### Brief
How do the lines below between the ones holding "Candidate 1. The" and "The p.Glu14Asp edit", inclusive, read? Give them again exactly, with no other lines.

### Supplied material

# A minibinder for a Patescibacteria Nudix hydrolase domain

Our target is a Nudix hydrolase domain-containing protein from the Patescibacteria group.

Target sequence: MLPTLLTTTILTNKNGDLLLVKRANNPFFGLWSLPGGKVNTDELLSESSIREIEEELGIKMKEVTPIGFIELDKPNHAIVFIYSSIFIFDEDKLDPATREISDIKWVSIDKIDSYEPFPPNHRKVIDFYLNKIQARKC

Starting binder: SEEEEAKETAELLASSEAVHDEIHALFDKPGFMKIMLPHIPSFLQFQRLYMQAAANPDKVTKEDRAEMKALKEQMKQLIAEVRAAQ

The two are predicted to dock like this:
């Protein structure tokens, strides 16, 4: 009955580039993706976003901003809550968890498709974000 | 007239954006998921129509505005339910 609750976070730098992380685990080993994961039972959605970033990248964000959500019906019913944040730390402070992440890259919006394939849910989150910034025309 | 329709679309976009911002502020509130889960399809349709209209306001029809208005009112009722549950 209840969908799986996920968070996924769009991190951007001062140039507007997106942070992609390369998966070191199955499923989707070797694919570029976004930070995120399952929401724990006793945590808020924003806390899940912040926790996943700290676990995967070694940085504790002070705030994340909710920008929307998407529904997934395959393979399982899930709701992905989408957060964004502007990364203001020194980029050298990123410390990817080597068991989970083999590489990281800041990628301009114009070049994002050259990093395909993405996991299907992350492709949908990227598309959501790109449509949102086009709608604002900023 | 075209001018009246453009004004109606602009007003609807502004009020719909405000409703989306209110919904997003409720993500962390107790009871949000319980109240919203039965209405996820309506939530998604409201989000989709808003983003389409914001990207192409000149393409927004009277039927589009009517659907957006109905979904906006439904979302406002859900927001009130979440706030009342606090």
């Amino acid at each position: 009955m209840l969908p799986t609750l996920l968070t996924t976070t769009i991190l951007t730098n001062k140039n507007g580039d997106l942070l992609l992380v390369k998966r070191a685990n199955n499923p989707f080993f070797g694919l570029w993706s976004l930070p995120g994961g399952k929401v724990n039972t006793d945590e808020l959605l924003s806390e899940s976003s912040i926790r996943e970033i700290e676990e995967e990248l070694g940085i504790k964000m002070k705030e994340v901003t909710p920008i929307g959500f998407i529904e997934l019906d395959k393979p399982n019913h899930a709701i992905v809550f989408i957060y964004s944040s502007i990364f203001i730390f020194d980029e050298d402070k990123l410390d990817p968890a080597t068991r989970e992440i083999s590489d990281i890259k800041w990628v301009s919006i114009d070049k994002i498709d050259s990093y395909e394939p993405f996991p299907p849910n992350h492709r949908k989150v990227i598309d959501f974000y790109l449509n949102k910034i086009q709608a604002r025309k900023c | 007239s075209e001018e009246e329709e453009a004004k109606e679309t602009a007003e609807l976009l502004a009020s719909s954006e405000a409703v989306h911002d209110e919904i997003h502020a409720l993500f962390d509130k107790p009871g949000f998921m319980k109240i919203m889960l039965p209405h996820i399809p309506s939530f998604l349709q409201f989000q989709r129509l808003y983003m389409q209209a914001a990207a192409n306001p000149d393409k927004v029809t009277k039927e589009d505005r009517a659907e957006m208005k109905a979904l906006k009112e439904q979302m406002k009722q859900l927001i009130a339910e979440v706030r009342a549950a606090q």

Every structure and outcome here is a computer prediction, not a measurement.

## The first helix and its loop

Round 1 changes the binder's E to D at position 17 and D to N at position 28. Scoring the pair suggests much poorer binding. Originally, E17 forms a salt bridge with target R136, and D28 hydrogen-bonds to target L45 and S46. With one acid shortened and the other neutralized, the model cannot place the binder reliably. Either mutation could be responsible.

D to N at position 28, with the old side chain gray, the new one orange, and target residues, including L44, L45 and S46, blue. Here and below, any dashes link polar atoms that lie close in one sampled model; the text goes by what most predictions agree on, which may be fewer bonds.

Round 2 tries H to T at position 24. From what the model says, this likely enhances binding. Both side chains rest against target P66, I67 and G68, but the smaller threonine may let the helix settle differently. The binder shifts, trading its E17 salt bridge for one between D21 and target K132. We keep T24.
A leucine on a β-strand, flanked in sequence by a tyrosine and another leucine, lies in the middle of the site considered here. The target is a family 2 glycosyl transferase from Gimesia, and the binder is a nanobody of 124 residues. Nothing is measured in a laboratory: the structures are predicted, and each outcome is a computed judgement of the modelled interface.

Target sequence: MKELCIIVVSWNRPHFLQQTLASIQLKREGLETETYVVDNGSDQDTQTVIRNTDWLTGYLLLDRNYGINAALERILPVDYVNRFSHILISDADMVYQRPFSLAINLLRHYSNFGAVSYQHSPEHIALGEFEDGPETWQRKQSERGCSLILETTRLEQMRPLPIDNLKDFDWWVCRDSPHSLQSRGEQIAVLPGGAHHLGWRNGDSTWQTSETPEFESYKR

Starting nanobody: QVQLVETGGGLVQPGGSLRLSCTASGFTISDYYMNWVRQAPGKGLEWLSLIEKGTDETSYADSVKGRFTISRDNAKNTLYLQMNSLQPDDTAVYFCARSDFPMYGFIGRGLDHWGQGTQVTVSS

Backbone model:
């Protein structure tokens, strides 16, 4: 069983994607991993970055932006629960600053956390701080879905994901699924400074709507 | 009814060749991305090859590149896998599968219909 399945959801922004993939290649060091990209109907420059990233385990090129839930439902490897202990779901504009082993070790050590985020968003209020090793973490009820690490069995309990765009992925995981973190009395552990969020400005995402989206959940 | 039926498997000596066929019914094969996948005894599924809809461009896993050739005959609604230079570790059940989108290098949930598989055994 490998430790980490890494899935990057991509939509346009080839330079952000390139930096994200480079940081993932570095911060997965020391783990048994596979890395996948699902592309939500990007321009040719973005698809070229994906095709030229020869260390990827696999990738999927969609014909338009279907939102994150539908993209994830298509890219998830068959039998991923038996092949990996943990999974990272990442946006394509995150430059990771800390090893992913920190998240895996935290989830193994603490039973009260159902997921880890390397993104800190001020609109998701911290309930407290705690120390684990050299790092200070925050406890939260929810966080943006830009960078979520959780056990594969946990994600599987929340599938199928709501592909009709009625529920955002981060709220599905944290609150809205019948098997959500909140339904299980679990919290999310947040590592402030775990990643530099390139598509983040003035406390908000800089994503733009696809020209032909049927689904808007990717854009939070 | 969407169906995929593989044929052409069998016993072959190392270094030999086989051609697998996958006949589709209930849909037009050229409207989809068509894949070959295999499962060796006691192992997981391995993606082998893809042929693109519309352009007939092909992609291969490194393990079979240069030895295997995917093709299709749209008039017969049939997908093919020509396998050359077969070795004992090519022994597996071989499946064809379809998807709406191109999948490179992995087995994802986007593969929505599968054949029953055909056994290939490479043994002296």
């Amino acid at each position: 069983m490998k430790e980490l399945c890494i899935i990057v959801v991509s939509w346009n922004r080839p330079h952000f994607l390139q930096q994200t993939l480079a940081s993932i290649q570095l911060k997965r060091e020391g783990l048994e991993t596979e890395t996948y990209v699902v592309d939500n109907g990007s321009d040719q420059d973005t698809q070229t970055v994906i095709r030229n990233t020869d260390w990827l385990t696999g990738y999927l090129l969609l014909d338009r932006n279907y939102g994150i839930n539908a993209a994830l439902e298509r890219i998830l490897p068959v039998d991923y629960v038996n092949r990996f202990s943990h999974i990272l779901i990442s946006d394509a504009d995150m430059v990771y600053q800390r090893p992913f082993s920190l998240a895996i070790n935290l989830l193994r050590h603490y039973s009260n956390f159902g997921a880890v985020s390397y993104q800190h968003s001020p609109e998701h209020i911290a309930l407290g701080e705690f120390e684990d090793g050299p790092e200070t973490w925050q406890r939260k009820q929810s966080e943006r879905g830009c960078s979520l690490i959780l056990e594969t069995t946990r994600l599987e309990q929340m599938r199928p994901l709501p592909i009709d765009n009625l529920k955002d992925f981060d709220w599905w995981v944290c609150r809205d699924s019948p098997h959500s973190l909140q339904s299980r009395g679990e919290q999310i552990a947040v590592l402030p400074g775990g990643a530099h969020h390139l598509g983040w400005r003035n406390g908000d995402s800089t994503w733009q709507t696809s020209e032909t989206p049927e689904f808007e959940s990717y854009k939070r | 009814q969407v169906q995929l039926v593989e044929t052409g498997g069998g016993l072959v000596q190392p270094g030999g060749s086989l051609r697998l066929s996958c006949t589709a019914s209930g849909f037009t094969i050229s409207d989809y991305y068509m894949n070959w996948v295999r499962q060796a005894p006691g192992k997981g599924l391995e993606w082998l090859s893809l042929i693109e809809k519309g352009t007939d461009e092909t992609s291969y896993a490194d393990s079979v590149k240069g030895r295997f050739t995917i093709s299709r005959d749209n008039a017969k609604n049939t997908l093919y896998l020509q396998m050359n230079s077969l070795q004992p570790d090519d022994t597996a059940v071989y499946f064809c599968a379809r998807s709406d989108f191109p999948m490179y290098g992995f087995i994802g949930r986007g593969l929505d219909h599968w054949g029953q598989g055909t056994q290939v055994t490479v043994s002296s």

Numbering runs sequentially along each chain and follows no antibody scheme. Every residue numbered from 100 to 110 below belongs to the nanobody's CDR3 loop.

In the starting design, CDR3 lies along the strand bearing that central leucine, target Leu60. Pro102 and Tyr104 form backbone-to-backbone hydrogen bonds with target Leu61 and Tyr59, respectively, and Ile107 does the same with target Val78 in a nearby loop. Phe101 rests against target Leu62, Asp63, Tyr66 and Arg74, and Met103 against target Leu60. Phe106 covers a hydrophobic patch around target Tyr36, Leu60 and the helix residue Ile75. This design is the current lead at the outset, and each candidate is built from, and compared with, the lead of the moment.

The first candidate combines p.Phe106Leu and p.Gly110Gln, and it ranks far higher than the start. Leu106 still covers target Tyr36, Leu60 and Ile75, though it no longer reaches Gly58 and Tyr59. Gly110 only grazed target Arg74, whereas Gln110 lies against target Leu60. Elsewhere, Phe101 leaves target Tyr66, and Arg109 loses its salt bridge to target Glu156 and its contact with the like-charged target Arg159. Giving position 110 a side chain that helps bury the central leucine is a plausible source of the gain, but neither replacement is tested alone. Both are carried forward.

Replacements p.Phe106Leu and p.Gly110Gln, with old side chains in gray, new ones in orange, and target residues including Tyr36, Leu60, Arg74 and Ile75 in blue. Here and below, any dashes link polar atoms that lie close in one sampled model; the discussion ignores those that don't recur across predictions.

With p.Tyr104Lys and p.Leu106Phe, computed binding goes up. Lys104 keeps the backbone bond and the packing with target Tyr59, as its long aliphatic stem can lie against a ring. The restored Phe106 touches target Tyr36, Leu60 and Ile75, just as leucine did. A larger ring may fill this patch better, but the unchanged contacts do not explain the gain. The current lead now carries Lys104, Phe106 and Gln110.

--

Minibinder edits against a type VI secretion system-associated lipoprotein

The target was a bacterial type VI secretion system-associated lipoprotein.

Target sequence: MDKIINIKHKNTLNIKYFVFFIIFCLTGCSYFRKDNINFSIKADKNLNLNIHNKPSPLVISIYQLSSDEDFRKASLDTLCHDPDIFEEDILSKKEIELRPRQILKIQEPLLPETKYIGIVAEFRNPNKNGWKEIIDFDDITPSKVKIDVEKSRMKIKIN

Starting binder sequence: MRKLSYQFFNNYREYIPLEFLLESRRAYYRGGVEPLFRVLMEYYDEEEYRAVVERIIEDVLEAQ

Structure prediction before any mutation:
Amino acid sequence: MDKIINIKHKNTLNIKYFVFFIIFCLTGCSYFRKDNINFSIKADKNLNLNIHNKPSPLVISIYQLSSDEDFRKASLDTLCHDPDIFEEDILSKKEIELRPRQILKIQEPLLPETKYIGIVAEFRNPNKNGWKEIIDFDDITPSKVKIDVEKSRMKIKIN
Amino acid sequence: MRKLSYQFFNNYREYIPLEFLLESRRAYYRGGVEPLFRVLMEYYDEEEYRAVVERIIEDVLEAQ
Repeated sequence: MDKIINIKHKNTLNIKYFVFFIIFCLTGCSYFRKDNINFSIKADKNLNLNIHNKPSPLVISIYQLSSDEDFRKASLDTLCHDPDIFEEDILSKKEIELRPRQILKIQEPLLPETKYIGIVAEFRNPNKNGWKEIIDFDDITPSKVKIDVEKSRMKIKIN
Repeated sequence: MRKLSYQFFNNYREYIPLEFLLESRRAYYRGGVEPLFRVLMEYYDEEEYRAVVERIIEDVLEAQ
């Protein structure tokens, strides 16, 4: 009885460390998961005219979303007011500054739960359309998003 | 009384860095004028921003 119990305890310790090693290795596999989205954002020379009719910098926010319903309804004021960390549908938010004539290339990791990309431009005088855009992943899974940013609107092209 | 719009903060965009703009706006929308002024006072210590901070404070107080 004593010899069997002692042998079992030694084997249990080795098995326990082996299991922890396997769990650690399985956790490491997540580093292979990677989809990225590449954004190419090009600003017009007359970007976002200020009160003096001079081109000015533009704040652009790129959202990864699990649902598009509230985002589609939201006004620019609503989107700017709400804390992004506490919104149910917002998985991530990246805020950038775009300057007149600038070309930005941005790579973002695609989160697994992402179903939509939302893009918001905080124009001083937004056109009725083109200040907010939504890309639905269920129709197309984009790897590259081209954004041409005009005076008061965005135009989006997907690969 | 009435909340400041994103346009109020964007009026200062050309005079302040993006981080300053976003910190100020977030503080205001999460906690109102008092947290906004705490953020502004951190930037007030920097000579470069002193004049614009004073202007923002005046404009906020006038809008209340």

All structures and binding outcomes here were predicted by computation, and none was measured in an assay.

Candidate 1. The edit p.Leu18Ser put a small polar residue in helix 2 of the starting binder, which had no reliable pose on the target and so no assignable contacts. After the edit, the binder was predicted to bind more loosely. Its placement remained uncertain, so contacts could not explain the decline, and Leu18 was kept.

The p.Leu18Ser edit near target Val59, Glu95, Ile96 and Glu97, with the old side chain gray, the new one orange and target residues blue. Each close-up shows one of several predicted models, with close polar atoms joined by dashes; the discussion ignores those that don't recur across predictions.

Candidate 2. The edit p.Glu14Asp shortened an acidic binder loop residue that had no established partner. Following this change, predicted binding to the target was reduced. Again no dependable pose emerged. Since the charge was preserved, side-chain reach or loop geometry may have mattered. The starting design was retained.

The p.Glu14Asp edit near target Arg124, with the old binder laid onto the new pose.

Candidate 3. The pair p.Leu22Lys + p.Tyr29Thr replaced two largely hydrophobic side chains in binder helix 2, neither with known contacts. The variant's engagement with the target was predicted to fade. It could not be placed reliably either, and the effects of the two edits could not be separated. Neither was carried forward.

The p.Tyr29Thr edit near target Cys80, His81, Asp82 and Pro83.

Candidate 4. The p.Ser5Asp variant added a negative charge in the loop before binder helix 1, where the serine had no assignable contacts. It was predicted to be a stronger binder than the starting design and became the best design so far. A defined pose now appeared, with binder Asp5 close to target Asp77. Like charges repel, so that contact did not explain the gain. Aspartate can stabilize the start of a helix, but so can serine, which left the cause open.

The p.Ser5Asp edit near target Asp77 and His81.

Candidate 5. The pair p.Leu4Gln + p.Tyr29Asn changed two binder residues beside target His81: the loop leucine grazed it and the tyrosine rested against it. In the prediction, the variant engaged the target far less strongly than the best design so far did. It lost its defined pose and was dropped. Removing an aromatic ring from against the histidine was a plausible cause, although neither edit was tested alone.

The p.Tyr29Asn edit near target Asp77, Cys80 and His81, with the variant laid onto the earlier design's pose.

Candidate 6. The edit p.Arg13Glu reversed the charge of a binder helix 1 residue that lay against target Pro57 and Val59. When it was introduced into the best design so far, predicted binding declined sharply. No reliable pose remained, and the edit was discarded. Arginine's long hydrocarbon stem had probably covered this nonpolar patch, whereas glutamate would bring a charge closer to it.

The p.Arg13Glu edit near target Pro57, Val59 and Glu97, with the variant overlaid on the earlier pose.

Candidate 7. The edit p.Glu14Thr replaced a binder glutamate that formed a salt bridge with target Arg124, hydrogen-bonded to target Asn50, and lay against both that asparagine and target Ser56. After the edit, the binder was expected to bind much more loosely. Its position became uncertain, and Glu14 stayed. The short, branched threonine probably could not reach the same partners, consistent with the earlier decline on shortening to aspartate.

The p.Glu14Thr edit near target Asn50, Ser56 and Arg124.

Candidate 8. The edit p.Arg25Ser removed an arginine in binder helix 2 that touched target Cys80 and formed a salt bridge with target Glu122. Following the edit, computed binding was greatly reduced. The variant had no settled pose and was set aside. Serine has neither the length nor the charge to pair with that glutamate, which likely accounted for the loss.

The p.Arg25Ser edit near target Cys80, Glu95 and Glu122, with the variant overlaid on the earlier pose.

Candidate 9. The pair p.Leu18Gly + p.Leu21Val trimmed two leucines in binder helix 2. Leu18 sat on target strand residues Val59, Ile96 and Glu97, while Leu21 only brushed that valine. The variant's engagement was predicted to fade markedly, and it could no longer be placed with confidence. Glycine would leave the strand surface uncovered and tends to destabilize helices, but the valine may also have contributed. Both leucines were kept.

### Output for this task
Candidate 1. The edit p.Leu18Ser put a small polar residue in helix 2 of the starting binder, which had no reliable pose on the target and so no assignable contacts. After the edit, the binder was predicted to bind more loosely. Its placement remained uncertain, so contacts could not explain the decline, and Leu18 was kept.

The p.Leu18Ser edit near target Val59, Glu95, Ile96 and Glu97, with the old side chain gray, the new one orange and target residues blue. Each close-up shows one of several predicted models, with close polar atoms joined by dashes; the discussion ignores those that don't recur across predictions.

Candidate 2. The edit p.Glu14Asp shortened an acidic binder loop residue that had no established partner. Following this change, predicted binding to the target was reduced. Again no dependable pose emerged. Since the charge was preserved, side-chain reach or loop geometry may have mattered. The starting design was retained.

The p.Glu14Asp edit near target Arg124, with the old binder laid onto the new pose.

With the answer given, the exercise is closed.